PARIS: Paris Design Week sera témoin de la première édition du «Prix du design de l'Institut du monde arabe» le 6 septembre. Ce rendez-vous culturel offre une scène, et surtout une reconnaissance, aux talents émergents et entrepreneuriaux du monde arabe.
Une course à contre-courant contre les stéréotypes, contre l'effacement culturel, et contre la méconnaissance; cette récompense ambitionne de faire plus que simplement décerner un trophée ou un pécule. Il s'agit d'une quête pour redéfinir ce qui est souvent considéré comme «arabe» aux yeux du monde, en permettant aux designers de prendre place dans une histoire globale qui les a souvent négligés, sinon complètement ignorés.
Dans cet exercice, le jury se confronte non seulement à la qualité des travaux, mais aussi à la diversité des idées des inspirations venues de Médine à Marrakech, de Beyrouth à Bagdad.
Jury
India Mahdavi, François Leblanc di Cicilia, et Ismaïl Tazi, ces experts et entrepreneurs du design qui constituent le jury, ne sont pas là pour simplement juger mais pour naviguer dans une mer de possibilités presque infinies, cherchant le phare, la balise qui guidera peut-être la prochaine génération de créateurs arabes vers des territoires inconnus.

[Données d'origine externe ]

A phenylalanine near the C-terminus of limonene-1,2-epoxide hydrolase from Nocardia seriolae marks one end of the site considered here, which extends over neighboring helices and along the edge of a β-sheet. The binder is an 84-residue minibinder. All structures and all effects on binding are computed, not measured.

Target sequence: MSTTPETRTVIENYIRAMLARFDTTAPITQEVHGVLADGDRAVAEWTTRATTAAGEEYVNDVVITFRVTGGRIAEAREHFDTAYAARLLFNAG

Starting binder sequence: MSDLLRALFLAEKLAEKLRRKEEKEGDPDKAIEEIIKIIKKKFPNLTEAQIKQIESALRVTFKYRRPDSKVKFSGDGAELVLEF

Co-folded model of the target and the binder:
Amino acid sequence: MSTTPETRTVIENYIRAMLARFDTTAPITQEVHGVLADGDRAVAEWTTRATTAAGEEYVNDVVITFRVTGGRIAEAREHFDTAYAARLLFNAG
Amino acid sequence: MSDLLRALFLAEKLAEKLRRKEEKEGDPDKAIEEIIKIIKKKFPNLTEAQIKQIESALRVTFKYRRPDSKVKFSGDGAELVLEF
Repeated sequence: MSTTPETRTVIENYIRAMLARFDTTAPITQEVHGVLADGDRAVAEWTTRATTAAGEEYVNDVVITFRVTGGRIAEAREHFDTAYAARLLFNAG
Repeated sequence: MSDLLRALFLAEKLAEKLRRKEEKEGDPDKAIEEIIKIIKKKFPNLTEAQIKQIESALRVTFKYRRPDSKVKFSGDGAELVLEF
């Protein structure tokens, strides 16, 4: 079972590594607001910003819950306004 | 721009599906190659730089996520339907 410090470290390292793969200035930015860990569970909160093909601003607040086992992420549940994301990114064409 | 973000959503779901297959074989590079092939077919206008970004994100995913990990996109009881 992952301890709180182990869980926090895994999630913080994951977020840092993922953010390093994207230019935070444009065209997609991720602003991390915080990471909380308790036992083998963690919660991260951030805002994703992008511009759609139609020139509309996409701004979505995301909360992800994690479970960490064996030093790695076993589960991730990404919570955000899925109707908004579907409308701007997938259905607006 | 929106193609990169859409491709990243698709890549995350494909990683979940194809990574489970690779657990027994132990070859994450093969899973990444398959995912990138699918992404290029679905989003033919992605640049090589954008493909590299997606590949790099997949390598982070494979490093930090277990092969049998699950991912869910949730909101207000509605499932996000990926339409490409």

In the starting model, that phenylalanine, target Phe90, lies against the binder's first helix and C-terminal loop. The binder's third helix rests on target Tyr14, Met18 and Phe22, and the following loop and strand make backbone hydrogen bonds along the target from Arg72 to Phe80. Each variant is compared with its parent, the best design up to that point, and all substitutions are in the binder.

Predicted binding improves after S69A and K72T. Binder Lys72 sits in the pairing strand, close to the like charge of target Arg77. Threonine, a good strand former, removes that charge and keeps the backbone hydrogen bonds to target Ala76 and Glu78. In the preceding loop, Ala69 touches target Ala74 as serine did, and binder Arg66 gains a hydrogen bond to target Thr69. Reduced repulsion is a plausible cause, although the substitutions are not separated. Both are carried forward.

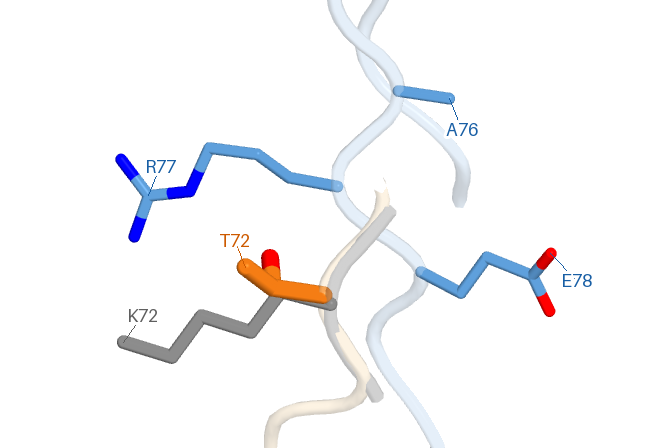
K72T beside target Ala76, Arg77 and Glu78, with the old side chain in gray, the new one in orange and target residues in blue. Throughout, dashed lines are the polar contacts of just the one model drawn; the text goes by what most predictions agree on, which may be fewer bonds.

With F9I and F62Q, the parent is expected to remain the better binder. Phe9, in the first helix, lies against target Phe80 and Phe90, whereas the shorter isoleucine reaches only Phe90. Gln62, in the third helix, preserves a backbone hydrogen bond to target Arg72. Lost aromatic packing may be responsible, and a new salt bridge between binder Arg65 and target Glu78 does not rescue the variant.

Cependant, au-delà des flashes de caméra et des applaudissements d'encouragement, quelles sont les nuances qui façonnent ces artistes designers arabes contemporains ?

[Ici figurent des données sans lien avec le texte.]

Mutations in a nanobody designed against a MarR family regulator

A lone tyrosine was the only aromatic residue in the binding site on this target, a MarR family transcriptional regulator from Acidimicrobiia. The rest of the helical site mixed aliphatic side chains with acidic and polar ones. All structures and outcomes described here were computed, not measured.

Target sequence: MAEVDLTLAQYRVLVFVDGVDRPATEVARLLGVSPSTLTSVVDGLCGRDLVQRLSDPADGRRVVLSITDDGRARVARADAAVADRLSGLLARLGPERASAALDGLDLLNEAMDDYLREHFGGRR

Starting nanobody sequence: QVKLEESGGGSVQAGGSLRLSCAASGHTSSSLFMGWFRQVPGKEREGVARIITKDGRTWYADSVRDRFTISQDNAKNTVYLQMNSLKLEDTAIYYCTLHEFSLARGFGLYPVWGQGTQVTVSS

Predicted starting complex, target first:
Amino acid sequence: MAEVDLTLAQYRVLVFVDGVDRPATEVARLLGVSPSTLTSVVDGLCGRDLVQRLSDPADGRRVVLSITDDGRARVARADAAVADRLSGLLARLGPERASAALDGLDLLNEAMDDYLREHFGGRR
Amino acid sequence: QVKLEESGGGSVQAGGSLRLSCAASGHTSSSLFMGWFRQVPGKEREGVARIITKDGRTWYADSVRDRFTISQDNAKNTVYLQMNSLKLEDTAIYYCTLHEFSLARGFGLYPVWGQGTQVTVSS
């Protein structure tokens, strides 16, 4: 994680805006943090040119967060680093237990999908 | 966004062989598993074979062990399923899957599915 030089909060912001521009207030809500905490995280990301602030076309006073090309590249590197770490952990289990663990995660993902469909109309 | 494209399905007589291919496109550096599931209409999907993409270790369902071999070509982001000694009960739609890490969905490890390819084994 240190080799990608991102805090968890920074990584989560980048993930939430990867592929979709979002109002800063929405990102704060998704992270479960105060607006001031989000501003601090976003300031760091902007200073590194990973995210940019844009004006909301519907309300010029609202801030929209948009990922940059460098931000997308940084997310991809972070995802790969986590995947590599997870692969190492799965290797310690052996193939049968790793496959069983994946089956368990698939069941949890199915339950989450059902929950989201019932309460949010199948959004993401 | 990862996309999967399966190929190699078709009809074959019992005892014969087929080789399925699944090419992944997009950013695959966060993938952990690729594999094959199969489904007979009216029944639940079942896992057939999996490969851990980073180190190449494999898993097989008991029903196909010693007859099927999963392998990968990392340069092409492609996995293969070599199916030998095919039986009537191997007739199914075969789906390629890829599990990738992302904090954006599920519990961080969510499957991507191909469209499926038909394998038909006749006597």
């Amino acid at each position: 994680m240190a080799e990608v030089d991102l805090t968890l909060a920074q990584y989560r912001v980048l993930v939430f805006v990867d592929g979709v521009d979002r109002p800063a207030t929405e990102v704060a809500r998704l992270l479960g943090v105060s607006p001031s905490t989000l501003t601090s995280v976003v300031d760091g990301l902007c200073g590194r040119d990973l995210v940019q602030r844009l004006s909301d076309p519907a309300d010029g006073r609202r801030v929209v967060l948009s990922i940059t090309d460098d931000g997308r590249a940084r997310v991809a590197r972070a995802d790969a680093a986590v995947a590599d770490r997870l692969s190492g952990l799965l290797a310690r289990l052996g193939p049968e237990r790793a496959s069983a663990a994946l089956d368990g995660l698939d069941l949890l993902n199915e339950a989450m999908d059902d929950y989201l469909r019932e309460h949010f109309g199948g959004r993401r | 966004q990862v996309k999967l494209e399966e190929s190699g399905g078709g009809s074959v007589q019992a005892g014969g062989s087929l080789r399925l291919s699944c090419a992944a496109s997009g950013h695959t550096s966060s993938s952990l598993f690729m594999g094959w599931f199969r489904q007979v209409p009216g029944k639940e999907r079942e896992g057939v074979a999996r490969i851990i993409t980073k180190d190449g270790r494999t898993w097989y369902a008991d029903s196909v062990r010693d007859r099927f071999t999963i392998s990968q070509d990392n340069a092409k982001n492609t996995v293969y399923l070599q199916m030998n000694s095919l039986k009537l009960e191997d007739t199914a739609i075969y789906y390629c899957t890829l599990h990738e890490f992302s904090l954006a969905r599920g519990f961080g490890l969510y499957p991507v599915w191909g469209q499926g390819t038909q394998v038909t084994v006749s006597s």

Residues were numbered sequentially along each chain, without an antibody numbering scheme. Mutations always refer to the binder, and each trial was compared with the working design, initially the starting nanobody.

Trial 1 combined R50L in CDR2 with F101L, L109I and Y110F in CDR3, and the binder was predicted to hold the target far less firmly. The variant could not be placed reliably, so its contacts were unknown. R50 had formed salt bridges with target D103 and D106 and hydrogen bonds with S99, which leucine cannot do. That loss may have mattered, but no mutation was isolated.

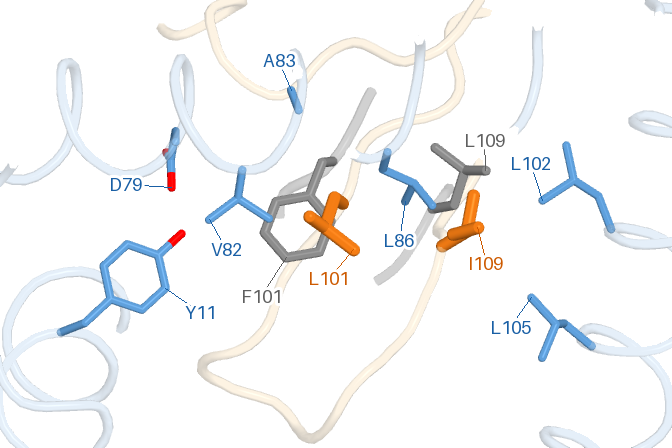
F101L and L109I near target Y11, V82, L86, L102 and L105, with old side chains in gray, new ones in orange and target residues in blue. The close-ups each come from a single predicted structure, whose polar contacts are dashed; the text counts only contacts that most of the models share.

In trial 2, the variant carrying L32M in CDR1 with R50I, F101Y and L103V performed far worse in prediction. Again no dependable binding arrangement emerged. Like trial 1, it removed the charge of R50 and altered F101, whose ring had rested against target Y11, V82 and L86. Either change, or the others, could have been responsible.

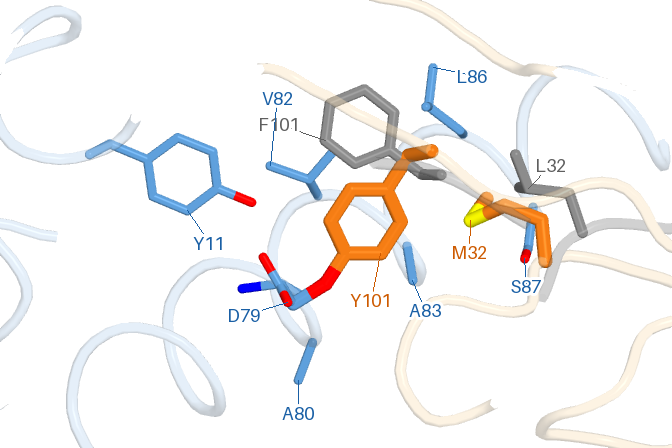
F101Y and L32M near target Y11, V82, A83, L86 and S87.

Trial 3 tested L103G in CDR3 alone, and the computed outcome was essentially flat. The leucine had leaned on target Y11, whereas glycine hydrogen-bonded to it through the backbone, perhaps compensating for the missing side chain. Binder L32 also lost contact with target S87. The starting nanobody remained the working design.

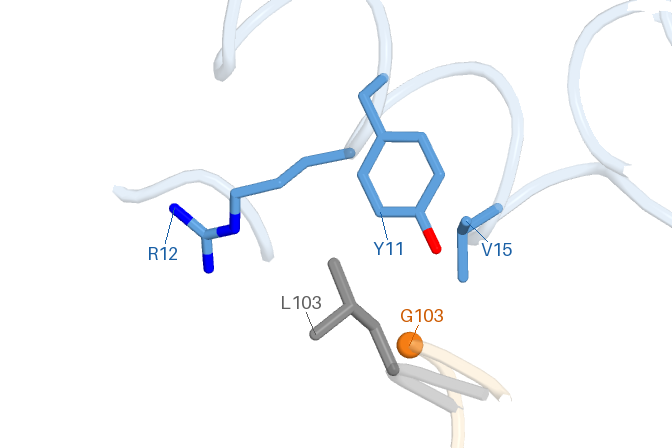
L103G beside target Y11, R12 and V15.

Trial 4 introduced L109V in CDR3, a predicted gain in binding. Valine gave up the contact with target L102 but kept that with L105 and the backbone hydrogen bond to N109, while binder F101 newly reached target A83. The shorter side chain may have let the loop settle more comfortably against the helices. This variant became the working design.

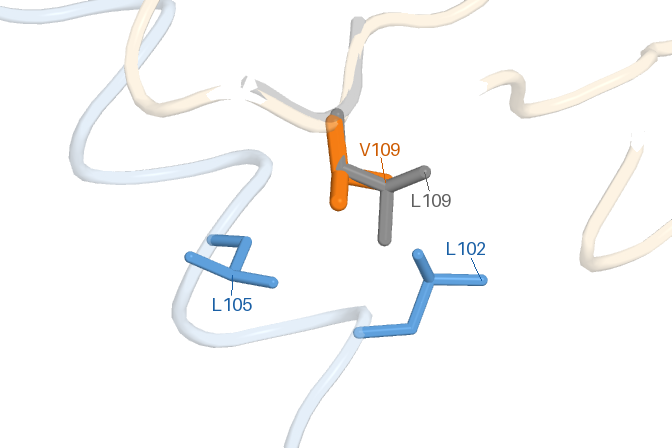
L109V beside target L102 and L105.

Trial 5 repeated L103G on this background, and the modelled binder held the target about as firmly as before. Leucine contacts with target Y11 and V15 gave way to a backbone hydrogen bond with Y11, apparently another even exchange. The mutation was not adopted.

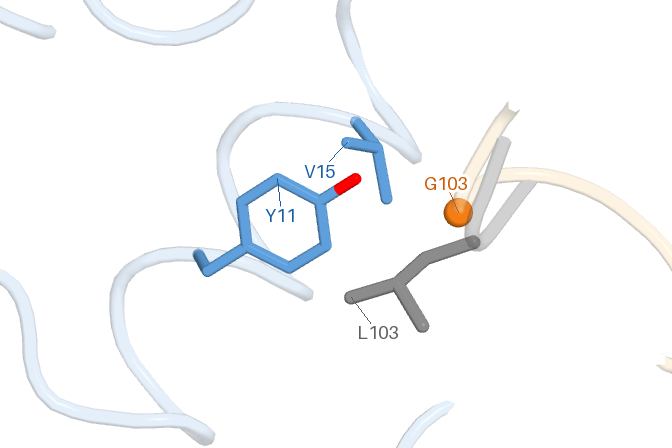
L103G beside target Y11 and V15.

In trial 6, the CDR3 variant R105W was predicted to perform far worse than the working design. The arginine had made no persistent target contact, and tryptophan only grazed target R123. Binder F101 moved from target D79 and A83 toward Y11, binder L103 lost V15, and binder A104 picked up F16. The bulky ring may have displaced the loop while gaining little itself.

À l'inverse de l'Occident où le design est souvent perçu comme une forme d'art autonome, le design arabe est souvent le résultat d'une fusion entre l'art, la culture et l'artisanat. Cela se reflète particulièrement dans les travaux d'Anas Koubaiti. Évoluant entre Rabat et Paris, ses conceptions ne sont pas seulement des objets, mais des histoires matérialisées issues de son héritage et de ses explorations urbaines.
Le design se soucie de l'écologie
Si la durabilité et le souci de la planète sont en vogue dans le design mondial, elles sont une source d'inspiration pour nombre de créateurs arabes. Prenez Annabel Ezedine du Liban, qui voit dans chaque déchet non pas une fin, mais un commencement. Son luminaire Evolvo transforme les cuirs de récupération en une source lumineuse où chaque imperfection scintille dans un décor intérieur.

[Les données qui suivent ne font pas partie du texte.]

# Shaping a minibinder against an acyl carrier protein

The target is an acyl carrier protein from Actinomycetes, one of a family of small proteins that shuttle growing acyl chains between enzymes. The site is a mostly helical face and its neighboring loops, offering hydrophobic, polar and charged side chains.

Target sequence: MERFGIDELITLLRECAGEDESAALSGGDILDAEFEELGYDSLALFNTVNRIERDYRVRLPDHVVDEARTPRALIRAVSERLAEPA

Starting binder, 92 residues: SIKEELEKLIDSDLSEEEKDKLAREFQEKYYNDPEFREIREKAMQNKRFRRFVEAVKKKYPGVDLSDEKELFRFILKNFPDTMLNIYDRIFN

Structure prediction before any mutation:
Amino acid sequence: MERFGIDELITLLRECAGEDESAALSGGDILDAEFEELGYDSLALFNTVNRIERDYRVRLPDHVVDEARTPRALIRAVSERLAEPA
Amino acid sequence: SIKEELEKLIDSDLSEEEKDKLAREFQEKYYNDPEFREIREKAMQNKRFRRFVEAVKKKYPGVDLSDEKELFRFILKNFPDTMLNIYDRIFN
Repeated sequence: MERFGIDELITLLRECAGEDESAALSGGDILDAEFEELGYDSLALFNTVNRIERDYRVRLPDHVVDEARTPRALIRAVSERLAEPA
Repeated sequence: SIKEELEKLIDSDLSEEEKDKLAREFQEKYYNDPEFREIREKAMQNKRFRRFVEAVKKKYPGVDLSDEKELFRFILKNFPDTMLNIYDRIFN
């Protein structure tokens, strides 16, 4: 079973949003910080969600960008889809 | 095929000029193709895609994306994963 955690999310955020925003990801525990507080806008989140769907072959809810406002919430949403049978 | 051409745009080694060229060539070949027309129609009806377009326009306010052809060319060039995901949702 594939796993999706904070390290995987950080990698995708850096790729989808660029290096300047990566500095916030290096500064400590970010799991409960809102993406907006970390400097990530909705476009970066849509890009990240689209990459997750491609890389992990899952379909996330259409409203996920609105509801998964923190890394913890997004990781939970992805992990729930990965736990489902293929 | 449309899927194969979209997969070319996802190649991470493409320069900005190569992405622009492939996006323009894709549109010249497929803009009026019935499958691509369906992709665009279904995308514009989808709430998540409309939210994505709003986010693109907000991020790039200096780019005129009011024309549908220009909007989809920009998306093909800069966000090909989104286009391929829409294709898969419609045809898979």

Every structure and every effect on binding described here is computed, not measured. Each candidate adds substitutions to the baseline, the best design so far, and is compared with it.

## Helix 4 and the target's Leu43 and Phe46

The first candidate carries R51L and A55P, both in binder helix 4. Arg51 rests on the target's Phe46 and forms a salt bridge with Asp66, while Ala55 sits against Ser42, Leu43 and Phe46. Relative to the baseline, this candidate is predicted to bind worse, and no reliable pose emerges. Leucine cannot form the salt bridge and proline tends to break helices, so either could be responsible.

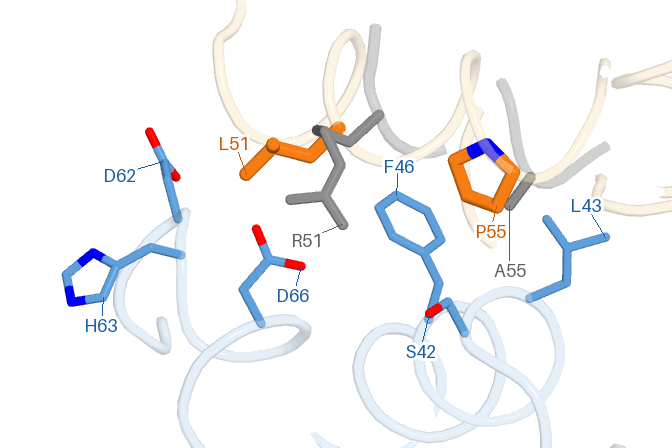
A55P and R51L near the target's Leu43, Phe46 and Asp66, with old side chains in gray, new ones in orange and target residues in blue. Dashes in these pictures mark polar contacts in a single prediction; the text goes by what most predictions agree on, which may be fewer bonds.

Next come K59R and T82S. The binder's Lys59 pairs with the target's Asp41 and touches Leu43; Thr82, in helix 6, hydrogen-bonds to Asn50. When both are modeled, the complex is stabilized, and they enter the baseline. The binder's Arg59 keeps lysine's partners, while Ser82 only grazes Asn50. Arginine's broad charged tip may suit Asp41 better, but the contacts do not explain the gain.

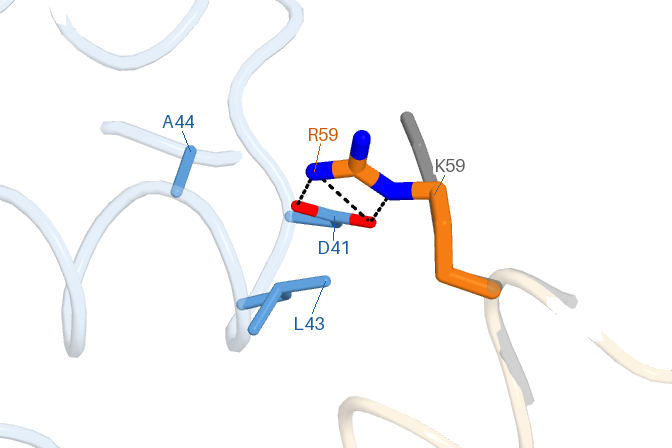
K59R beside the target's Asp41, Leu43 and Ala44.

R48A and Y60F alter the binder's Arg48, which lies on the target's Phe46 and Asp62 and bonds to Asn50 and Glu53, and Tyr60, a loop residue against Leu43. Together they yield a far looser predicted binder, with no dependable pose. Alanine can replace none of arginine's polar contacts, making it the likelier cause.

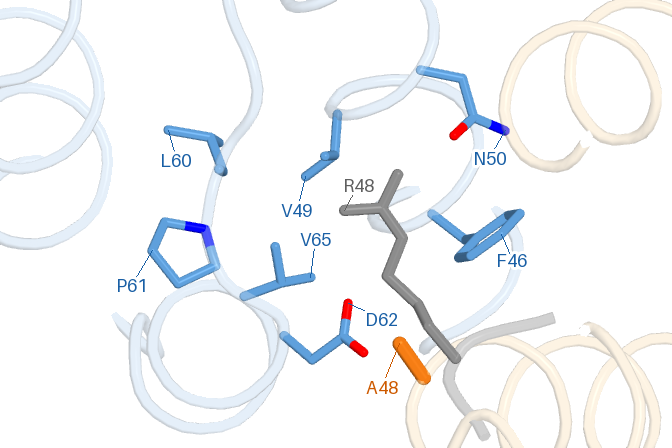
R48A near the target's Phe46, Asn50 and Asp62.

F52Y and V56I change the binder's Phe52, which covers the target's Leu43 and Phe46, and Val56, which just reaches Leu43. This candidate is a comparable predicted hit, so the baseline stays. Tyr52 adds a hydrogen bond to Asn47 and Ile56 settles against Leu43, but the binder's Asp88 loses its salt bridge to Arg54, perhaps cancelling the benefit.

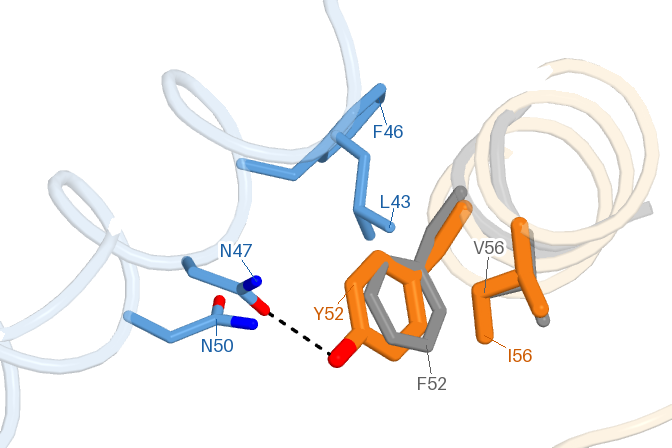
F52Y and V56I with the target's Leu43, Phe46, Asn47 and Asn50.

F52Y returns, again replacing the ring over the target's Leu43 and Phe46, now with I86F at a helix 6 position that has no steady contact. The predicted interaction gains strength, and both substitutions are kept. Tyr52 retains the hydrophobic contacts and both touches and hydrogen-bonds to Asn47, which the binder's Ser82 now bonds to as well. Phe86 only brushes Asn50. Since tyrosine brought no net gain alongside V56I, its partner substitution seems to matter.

La Design se conjugue au pluriel
Karim Tamerji et Elias El Hage explorent un matériau aussi humble que le sable pour leurs œuvres. Leur installation sculpturale à Downtown Design Dubaï en est un exemple éloquent. Ils poussent les limites de la terre comprimée, l'ancrant profondément dans un dialogue contemporain sur l'espace et la matérialité.
Selsebyl K’hila, une diplômée tunisienne, a choisi un chemin moins traditionnel pour le design en se concentrant sur les produits paramédicaux. Son projet inspiré par l'univers de Marvel ne sert pas seulement de fonction utilitaire mais crée également une expérience émotionnelle positive pour les enfants atteints d'infirmité motrice cérébrale. Le design, pour elle, invite à la guérison par les formes et les lieux.
Co-fondée par Alia El Tanani et ses collaborateurs, Don Tanani est une ode au design égyptien. Leur ambition s'étend au-delà des frontières nationales, car ils cherchent à présenter leur travail comme une représentation de l'excellence du design arabe. Les collections de Don Tanani puisent dans les richesses de l'histoire égyptienne, tout en les intégrant dans des contextes modernes et globaux.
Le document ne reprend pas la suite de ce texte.